Task to carry out
Every record below must be retyped exactly, with the pictures left out.

Data in this exercise
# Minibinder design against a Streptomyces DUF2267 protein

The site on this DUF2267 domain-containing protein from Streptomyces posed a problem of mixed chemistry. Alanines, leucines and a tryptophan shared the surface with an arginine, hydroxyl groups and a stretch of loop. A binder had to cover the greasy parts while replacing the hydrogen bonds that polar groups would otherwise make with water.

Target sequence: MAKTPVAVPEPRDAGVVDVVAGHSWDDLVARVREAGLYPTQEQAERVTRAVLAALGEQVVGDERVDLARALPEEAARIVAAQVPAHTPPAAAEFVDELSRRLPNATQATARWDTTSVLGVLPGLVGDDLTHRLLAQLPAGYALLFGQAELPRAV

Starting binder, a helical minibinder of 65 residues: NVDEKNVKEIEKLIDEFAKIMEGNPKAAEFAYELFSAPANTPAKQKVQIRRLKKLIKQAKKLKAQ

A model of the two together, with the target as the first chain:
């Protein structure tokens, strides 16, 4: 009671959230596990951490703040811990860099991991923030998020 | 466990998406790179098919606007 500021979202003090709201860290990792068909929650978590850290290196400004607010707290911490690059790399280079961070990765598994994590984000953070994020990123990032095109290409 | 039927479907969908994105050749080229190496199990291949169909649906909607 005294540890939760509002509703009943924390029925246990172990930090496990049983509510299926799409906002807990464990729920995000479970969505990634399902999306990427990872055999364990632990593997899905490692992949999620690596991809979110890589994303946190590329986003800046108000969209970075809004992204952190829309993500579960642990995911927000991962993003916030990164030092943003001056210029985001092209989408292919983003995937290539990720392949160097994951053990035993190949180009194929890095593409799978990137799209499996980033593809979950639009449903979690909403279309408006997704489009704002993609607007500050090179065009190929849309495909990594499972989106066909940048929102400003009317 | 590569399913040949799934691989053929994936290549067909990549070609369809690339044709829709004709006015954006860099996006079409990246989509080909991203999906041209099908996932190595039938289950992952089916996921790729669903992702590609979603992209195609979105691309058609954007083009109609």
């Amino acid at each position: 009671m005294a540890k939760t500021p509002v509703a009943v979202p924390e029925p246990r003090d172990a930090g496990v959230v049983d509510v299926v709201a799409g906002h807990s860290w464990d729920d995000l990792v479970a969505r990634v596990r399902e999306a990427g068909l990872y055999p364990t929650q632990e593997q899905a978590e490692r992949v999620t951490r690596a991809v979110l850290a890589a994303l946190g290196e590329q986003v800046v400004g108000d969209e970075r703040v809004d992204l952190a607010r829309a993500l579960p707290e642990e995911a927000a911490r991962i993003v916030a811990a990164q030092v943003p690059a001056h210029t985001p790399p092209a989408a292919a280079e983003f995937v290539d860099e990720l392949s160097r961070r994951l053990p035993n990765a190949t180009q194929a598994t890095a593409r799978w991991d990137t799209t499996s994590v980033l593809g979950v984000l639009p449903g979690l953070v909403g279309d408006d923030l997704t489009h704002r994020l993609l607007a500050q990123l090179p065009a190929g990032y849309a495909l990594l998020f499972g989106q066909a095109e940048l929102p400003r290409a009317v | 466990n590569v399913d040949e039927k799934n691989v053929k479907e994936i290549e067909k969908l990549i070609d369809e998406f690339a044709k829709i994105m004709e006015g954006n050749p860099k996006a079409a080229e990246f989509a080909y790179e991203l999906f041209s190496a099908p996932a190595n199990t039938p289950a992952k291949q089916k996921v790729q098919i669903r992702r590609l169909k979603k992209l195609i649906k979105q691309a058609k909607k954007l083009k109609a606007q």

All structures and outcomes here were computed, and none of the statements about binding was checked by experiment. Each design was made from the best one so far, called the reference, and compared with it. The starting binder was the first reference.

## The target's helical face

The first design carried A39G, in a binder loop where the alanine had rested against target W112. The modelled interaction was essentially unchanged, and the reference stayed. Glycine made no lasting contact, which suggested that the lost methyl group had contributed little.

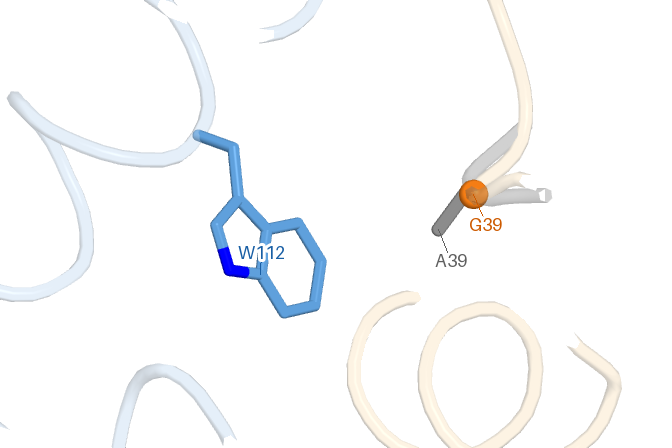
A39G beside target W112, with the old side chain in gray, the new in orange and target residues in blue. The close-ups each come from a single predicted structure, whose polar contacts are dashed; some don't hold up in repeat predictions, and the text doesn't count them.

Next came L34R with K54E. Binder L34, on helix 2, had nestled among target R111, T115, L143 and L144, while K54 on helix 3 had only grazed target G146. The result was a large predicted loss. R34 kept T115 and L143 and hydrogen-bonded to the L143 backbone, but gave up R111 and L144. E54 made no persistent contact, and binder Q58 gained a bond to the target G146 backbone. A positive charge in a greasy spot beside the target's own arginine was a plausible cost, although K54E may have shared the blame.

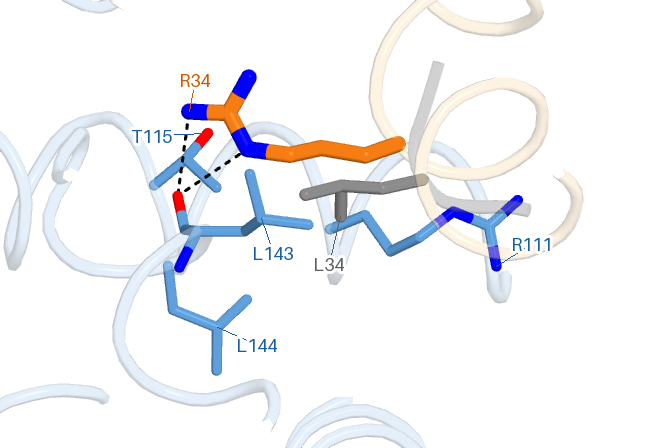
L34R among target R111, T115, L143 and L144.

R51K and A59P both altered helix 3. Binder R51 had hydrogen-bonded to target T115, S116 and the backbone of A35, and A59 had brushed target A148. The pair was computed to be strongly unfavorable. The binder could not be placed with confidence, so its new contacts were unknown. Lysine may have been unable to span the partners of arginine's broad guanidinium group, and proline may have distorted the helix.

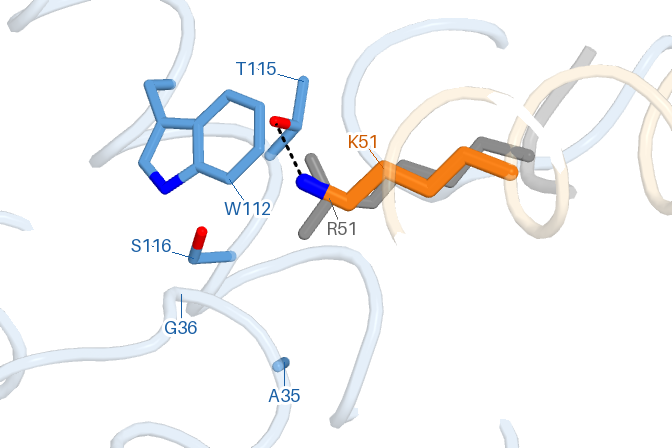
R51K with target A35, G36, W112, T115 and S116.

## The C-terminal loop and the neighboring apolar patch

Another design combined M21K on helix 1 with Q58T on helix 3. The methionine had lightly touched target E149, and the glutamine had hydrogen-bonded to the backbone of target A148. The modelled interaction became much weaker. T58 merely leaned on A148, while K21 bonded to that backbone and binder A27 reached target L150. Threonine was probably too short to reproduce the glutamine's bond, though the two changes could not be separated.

Result for this exercise
# Minibinder design against a Streptomyces DUF2267 protein

The site on this DUF2267 domain-containing protein from Streptomyces posed a problem of mixed chemistry. Alanines, leucines and a tryptophan shared the surface with an arginine, hydroxyl groups and a stretch of loop. A binder had to cover the greasy parts while replacing the hydrogen bonds that polar groups would otherwise make with water.

Target sequence: MAKTPVAVPEPRDAGVVDVVAGHSWDDLVARVREAGLYPTQEQAERVTRAVLAALGEQVVGDERVDLARALPEEAARIVAAQVPAHTPPAAAEFVDELSRRLPNATQATARWDTTSVLGVLPGLVGDDLTHRLLAQLPAGYALLFGQAELPRAV

Starting binder, a helical minibinder of 65 residues: NVDEKNVKEIEKLIDEFAKIMEGNPKAAEFAYELFSAPANTPAKQKVQIRRLKKLIKQAKKLKAQ

A model of the two together, with the target as the first chain:
């Protein structure tokens, strides 16, 4: 009671959230596990951490703040811990860099991991923030998020 | 466990998406790179098919606007 500021979202003090709201860290990792068909929650978590850290290196400004607010707290911490690059790399280079961070990765598994994590984000953070994020990123990032095109290409 | 039927479907969908994105050749080229190496199990291949169909649906909607 005294540890939760509002509703009943924390029925246990172990930090496990049983509510299926799409906002807990464990729920995000479970969505990634399902999306990427990872055999364990632990593997899905490692992949999620690596991809979110890589994303946190590329986003800046108000969209970075809004992204952190829309993500579960642990995911927000991962993003916030990164030092943003001056210029985001092209989408292919983003995937290539990720392949160097994951053990035993190949180009194929890095593409799978990137799209499996980033593809979950639009449903979690909403279309408006997704489009704002993609607007500050090179065009190929849309495909990594499972989106066909940048929102400003009317 | 590569399913040949799934691989053929994936290549067909990549070609369809690339044709829709004709006015954006860099996006079409990246989509080909991203999906041209099908996932190595039938289950992952089916996921790729669903992702590609979603992209195609979105691309058609954007083009109609």
């Amino acid at each position: 009671m005294a540890k939760t500021p509002v509703a009943v979202p924390e029925p246990r003090d172990a930090g496990v959230v049983d509510v299926v709201a799409g906002h807990s860290w464990d729920d995000l990792v479970a969505r990634v596990r399902e999306a990427g068909l990872y055999p364990t929650q632990e593997q899905a978590e490692r992949v999620t951490r690596a991809v979110l850290a890589a994303l946190g290196e590329q986003v800046v400004g108000d969209e970075r703040v809004d992204l952190a607010r829309a993500l579960p707290e642990e995911a927000a911490r991962i993003v916030a811990a990164q030092v943003p690059a001056h210029t985001p790399p092209a989408a292919a280079e983003f995937v290539d860099e990720l392949s160097r961070r994951l053990p035993n990765a190949t180009q194929a598994t890095a593409r799978w991991d990137t799209t499996s994590v980033l593809g979950v984000l639009p449903g979690l953070v909403g279309d408006d923030l997704t489009h704002r994020l993609l607007a500050q990123l090179p065009a190929g990032y849309a495909l990594l998020f499972g989106q066909a095109e940048l929102p400003r290409a009317v | 466990n590569v399913d040949e039927k799934n691989v053929k479907e994936i290549e067909k969908l990549i070609d369809e998406f690339a044709k829709i994105m004709e006015g954006n050749p860099k996006a079409a080229e990246f989509a080909y790179e991203l999906f041209s190496a099908p996932a190595n199990t039938p289950a992952k291949q089916k996921v790729q098919i669903r992702r590609l169909k979603k992209l195609i649906k979105q691309a058609k909607k954007l083009k109609a606007q």

All structures and outcomes here were computed, and none of the statements about binding was checked by experiment. Each design was made from the best one so far, called the reference, and compared with it. The starting binder was the first reference.

## The target's helical face

The first design carried A39G, in a binder loop where the alanine had rested against target W112. The modelled interaction was essentially unchanged, and the reference stayed. Glycine made no lasting contact, which suggested that the lost methyl group had contributed little.

A39G beside target W112, with the old side chain in gray, the new in orange and target residues in blue. The close-ups each come from a single predicted structure, whose polar contacts are dashed; some don't hold up in repeat predictions, and the text doesn't count them.

Next came L34R with K54E. Binder L34, on helix 2, had nestled among target R111, T115, L143 and L144, while K54 on helix 3 had only grazed target G146. The result was a large predicted loss. R34 kept T115 and L143 and hydrogen-bonded to the L143 backbone, but gave up R111 and L144. E54 made no persistent contact, and binder Q58 gained a bond to the target G146 backbone. A positive charge in a greasy spot beside the target's own arginine was a plausible cost, although K54E may have shared the blame.

L34R among target R111, T115, L143 and L144.

R51K and A59P both altered helix 3. Binder R51 had hydrogen-bonded to target T115, S116 and the backbone of A35, and A59 had brushed target A148. The pair was computed to be strongly unfavorable. The binder could not be placed with confidence, so its new contacts were unknown. Lysine may have been unable to span the partners of arginine's broad guanidinium group, and proline may have distorted the helix.

R51K with target A35, G36, W112, T115 and S116.

## The C-terminal loop and the neighboring apolar patch

Another design combined M21K on helix 1 with Q58T on helix 3. The methionine had lightly touched target E149, and the glutamine had hydrogen-bonded to the backbone of target A148. The modelled interaction became much weaker. T58 merely leaned on A148, while K21 bonded to that backbone and binder A27 reached target L150. Threonine was probably too short to reproduce the glutamine's bond, though the two changes could not be separated.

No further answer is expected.